BRIEF DESCRIPTION OF DRAWINGS FIG. 1 is a schematic view of a nucleic acid-immobilized hollow fiber, a nucleic acid-immobilized hollow fiber array, and a slice thereof. (1) is a nucleic acid-immobilized hollow fiber on which probe A is immobilized, (2) is a nucleic acid-immobilized hollow fiber on which probe B is immobilized, and (3) is a nucleic acid comprising these two nucleic acid-immobilized hollow fibers. The immobilized fiber array and (4) show cross sections of the nucleic acid-immobilized hollow fiber array cut in a direction perpendicular to the fiber axis.

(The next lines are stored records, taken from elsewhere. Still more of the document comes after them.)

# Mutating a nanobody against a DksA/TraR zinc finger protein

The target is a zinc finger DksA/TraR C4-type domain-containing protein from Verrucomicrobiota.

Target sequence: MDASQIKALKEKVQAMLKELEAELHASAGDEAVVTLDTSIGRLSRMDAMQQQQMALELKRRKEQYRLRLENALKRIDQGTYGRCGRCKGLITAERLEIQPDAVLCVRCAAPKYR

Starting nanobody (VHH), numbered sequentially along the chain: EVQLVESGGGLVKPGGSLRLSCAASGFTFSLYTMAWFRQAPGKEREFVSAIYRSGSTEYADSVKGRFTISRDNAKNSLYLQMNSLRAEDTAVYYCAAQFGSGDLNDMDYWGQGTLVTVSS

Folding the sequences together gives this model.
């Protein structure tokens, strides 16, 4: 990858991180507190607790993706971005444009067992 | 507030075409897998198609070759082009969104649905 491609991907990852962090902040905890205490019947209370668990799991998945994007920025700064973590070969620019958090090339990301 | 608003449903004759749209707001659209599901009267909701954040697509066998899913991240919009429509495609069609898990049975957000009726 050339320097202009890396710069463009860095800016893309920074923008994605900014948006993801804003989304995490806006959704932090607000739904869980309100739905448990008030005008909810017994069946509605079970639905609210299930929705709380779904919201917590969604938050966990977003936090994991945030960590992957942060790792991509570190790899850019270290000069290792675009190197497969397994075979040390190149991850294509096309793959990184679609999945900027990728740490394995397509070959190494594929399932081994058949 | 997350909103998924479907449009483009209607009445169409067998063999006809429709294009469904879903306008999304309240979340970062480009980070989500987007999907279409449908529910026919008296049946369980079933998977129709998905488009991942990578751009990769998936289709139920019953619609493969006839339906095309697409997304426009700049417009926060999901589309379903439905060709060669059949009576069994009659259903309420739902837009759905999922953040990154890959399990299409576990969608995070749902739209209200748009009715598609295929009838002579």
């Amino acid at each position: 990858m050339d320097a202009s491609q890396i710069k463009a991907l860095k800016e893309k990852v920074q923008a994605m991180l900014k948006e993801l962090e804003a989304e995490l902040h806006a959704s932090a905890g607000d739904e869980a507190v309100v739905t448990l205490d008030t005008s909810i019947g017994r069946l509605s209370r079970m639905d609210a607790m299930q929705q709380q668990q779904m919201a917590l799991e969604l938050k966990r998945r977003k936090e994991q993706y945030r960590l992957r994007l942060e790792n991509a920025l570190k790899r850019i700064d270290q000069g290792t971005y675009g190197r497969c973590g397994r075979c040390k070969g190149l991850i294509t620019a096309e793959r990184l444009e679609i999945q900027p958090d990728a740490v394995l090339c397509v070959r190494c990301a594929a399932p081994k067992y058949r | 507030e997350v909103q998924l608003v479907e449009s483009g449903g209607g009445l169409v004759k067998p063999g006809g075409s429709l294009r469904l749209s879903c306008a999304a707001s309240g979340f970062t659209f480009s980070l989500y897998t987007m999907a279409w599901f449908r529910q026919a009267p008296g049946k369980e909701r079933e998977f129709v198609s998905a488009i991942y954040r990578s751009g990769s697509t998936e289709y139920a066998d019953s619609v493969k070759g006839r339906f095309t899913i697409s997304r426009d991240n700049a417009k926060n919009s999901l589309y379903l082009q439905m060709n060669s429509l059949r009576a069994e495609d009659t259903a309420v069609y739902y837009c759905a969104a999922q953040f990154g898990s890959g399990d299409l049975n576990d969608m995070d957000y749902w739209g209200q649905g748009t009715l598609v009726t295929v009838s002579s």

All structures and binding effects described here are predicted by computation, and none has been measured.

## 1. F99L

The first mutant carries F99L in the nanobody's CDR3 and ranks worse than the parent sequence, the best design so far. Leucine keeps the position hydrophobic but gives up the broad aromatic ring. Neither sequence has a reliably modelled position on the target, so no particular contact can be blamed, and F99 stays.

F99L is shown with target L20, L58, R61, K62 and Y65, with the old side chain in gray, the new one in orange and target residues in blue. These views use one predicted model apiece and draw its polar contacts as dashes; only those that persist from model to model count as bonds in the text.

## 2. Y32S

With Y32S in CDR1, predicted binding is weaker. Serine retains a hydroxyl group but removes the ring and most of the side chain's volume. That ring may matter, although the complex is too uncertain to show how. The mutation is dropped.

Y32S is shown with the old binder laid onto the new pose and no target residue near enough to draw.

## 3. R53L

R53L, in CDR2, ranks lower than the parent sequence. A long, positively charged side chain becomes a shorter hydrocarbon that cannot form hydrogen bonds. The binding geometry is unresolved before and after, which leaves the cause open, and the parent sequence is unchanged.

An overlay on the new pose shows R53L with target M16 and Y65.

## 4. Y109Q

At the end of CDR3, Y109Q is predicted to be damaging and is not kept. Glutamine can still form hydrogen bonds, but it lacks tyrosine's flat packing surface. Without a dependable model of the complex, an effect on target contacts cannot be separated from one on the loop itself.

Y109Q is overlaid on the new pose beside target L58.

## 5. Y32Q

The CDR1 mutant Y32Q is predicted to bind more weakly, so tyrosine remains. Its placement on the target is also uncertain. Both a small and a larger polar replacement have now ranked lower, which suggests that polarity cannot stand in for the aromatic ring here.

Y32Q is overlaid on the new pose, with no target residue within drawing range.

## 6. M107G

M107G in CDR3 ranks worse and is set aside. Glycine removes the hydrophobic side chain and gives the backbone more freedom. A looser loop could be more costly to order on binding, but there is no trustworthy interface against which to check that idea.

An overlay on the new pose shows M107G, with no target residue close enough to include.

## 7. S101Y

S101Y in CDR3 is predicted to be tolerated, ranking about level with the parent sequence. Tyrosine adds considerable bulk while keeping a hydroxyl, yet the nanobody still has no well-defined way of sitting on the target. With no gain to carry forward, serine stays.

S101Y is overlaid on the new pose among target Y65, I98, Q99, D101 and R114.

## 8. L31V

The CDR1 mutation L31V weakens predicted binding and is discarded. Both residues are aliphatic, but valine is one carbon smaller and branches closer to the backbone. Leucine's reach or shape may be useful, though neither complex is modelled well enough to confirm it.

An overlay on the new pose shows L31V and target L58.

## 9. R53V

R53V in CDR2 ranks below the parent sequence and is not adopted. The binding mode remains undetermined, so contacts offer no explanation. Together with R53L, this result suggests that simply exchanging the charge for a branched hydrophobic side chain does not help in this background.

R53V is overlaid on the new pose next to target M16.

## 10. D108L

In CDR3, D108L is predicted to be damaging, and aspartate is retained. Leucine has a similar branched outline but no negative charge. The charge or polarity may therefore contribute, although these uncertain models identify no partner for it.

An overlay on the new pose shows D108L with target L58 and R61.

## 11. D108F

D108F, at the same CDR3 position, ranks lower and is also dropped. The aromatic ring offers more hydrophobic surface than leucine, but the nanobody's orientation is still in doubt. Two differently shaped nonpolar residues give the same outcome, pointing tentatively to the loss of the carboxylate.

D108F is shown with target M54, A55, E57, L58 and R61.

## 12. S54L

Continued on the front page F term (reference) 2G045 AA35 BB22 DA12 DA13 DA14 FB01 FB02 FB07 FB08 FB12 FB15 GC30 4B024 AA20 BA80 CA01 HA12 4B033 NA01 NA45 NB65 ND05 ND20 4B063 QA01 QA18 QQ42 QQ89 QR32 QR32 QR31

Claims (6)

[Claims] 1. A hollow fiber on which a nucleic acid is immobilized. 2. A hollow fiber array on which nucleic acids are immobilized, comprising the bundle of fibers according to claim 1. 3. The nucleic acid-immobilized hollow fiber array according to claim 2, wherein each fiber in the fiber array is regularly arranged. 4. The nucleic acid-immobilized hollow fiber array according to claim ² , wherein the fiber bundle contains 100 or more hollow fibers per 1 cm ² . 5. The nucleic acid-immobilized hollow fiber array according to claim 2, wherein the type of the nucleic acid is different in all or a part of each fiber. 6. A thin slice of the nucleic acid-immobilized hollow fiber array, which has a cut surface that intersects the fiber axis of the nucleic acid-immobilized hollow fiber array according to any one of claims 2 to 5.